■ Input for this task ■
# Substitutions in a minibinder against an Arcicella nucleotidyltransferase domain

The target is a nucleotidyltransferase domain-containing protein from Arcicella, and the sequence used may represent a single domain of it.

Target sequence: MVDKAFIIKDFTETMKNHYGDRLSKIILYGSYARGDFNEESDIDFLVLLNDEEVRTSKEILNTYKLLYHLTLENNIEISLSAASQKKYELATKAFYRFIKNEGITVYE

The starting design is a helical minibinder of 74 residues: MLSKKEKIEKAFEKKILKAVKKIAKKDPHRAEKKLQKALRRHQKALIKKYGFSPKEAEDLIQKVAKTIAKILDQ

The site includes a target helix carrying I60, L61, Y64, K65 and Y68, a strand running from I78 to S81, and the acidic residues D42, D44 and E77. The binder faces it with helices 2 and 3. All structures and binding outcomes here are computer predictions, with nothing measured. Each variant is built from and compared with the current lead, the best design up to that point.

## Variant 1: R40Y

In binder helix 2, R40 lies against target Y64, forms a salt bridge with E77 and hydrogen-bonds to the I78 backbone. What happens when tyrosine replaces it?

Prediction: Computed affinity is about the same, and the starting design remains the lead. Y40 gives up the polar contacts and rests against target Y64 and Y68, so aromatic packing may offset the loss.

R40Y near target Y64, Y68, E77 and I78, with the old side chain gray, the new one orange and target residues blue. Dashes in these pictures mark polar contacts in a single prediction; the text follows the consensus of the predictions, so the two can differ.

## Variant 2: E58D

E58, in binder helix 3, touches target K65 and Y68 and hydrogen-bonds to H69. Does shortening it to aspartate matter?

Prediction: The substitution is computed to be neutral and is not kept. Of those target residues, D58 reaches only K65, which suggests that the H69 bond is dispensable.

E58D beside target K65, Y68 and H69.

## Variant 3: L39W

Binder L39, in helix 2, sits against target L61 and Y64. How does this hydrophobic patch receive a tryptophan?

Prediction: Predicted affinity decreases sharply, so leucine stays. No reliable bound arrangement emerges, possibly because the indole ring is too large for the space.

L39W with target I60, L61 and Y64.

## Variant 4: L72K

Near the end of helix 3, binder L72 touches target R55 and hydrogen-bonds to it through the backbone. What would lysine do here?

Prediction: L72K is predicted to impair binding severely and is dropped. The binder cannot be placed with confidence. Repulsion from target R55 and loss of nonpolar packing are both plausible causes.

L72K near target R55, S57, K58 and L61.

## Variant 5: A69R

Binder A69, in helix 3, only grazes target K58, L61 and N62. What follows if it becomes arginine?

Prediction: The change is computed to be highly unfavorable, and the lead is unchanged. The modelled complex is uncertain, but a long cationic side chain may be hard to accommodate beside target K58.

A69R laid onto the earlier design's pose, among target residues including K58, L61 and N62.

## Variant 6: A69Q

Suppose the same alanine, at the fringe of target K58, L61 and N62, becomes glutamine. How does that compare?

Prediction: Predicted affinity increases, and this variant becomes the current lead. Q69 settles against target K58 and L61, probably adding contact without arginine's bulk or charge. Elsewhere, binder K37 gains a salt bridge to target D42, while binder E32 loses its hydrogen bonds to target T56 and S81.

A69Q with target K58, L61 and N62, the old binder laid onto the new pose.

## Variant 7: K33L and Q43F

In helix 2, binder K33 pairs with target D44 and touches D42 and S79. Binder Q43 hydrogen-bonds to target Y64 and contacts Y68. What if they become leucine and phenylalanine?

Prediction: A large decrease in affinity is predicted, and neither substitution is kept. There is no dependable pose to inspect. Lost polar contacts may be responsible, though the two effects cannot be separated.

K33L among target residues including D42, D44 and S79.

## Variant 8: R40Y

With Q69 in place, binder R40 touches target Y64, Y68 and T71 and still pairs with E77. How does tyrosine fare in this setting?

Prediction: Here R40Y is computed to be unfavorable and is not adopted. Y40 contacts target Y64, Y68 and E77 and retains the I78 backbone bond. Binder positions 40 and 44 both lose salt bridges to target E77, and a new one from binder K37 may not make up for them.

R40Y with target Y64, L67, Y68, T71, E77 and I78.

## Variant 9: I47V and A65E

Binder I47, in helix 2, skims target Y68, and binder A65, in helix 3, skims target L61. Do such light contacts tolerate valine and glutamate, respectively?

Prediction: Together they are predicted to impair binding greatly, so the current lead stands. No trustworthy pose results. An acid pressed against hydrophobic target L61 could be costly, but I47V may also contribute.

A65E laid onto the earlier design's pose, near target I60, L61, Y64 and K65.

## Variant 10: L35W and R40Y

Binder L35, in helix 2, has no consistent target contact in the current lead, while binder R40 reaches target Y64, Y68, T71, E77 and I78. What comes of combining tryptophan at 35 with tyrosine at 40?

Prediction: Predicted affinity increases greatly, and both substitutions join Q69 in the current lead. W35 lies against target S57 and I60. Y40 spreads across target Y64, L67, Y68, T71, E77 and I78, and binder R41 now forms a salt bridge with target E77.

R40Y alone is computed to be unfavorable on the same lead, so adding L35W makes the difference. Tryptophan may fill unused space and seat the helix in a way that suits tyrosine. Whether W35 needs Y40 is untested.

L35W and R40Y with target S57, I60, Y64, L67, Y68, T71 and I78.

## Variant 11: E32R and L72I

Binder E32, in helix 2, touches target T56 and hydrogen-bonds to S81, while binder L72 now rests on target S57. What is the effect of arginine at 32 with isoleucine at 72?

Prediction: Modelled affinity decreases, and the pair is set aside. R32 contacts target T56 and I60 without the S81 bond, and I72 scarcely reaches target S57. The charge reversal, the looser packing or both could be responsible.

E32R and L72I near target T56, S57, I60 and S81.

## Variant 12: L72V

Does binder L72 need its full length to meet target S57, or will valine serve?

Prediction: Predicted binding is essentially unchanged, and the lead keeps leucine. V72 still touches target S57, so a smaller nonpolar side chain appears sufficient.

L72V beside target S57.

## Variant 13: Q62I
--
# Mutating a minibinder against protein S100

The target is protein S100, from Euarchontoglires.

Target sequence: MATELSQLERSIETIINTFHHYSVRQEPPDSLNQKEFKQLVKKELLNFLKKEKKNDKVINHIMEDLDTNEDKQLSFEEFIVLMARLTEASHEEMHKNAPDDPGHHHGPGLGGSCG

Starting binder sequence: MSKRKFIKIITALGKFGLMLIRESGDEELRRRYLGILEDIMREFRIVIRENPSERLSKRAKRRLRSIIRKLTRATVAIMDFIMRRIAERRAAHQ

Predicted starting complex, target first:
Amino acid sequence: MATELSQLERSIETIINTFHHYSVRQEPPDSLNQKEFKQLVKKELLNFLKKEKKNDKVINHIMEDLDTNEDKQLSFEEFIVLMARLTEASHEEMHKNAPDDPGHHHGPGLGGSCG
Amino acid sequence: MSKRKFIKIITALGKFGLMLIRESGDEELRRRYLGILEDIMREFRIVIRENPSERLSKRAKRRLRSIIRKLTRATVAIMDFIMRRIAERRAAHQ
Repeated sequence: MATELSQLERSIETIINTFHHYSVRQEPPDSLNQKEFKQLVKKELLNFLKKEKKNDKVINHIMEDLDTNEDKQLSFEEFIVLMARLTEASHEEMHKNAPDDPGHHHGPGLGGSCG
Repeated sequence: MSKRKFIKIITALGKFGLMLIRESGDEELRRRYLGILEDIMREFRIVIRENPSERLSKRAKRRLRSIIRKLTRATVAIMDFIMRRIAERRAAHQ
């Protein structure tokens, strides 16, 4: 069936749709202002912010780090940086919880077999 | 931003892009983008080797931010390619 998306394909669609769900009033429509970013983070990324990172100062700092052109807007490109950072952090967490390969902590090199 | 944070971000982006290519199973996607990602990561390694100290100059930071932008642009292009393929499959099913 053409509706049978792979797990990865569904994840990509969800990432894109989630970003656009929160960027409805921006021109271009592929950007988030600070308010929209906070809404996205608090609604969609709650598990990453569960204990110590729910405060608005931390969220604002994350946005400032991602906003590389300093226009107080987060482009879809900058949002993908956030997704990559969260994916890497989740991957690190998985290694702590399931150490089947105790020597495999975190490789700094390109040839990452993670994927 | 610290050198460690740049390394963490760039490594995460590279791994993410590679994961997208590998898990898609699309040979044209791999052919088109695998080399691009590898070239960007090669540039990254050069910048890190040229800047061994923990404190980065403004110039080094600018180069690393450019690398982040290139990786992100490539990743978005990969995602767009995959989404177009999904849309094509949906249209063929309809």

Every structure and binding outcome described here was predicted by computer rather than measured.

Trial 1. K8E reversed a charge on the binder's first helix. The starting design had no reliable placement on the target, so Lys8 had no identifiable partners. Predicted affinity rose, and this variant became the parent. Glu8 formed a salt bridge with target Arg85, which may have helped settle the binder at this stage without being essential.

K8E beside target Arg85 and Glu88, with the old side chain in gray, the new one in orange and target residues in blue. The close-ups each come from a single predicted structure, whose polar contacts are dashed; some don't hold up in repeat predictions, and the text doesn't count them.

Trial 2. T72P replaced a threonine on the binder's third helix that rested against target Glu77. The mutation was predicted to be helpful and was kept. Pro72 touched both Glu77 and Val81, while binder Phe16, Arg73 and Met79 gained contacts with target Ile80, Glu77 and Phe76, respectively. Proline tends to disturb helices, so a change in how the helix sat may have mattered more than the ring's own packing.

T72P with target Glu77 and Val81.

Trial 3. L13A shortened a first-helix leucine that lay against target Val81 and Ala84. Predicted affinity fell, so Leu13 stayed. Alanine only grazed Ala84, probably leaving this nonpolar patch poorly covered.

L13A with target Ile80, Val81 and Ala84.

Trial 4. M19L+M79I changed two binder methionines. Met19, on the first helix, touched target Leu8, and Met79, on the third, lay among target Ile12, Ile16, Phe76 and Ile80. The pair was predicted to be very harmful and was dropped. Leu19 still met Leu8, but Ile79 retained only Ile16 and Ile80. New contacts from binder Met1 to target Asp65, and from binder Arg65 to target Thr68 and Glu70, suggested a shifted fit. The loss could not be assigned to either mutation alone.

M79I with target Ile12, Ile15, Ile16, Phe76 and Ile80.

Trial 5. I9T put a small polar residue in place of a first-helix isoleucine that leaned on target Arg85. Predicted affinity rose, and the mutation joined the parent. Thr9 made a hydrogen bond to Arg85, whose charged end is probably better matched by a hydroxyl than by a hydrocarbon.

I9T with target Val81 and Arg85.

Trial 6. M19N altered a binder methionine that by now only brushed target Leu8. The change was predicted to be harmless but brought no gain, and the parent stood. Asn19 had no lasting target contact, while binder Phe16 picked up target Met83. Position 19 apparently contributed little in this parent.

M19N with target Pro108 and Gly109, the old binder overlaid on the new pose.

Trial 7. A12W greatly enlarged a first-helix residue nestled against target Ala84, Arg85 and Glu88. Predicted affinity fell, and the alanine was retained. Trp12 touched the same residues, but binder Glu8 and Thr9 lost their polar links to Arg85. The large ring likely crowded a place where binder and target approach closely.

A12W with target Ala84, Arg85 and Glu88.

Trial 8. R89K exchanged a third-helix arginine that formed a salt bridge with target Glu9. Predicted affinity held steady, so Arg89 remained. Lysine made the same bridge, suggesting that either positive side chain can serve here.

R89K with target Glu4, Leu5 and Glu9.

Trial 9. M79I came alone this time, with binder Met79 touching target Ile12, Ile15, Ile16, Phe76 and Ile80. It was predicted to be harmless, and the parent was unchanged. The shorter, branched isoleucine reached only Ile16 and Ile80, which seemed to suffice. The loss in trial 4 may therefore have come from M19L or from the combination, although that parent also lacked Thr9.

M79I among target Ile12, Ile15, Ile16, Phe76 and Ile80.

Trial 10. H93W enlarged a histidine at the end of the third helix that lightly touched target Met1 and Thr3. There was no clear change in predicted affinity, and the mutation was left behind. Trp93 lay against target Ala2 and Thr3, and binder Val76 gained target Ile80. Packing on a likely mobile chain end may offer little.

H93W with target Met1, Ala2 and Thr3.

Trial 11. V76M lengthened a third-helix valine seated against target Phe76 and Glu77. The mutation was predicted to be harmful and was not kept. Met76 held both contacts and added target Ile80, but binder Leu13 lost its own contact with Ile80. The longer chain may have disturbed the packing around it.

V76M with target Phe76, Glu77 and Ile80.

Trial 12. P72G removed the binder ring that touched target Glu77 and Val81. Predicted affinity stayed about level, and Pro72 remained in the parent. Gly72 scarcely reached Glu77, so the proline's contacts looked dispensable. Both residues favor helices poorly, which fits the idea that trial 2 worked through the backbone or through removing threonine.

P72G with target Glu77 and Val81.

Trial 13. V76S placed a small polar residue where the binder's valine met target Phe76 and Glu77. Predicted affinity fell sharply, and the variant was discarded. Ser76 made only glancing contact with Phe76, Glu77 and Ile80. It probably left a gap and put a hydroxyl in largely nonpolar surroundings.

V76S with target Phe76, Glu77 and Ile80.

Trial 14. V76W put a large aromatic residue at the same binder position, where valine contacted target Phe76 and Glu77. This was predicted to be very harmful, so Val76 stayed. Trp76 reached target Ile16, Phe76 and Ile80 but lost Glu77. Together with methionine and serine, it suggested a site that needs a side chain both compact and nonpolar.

■ Exercise goal ■
Across all the entries, count the lines that contain "computer", and state nothing but the total.

■ Solution ■
2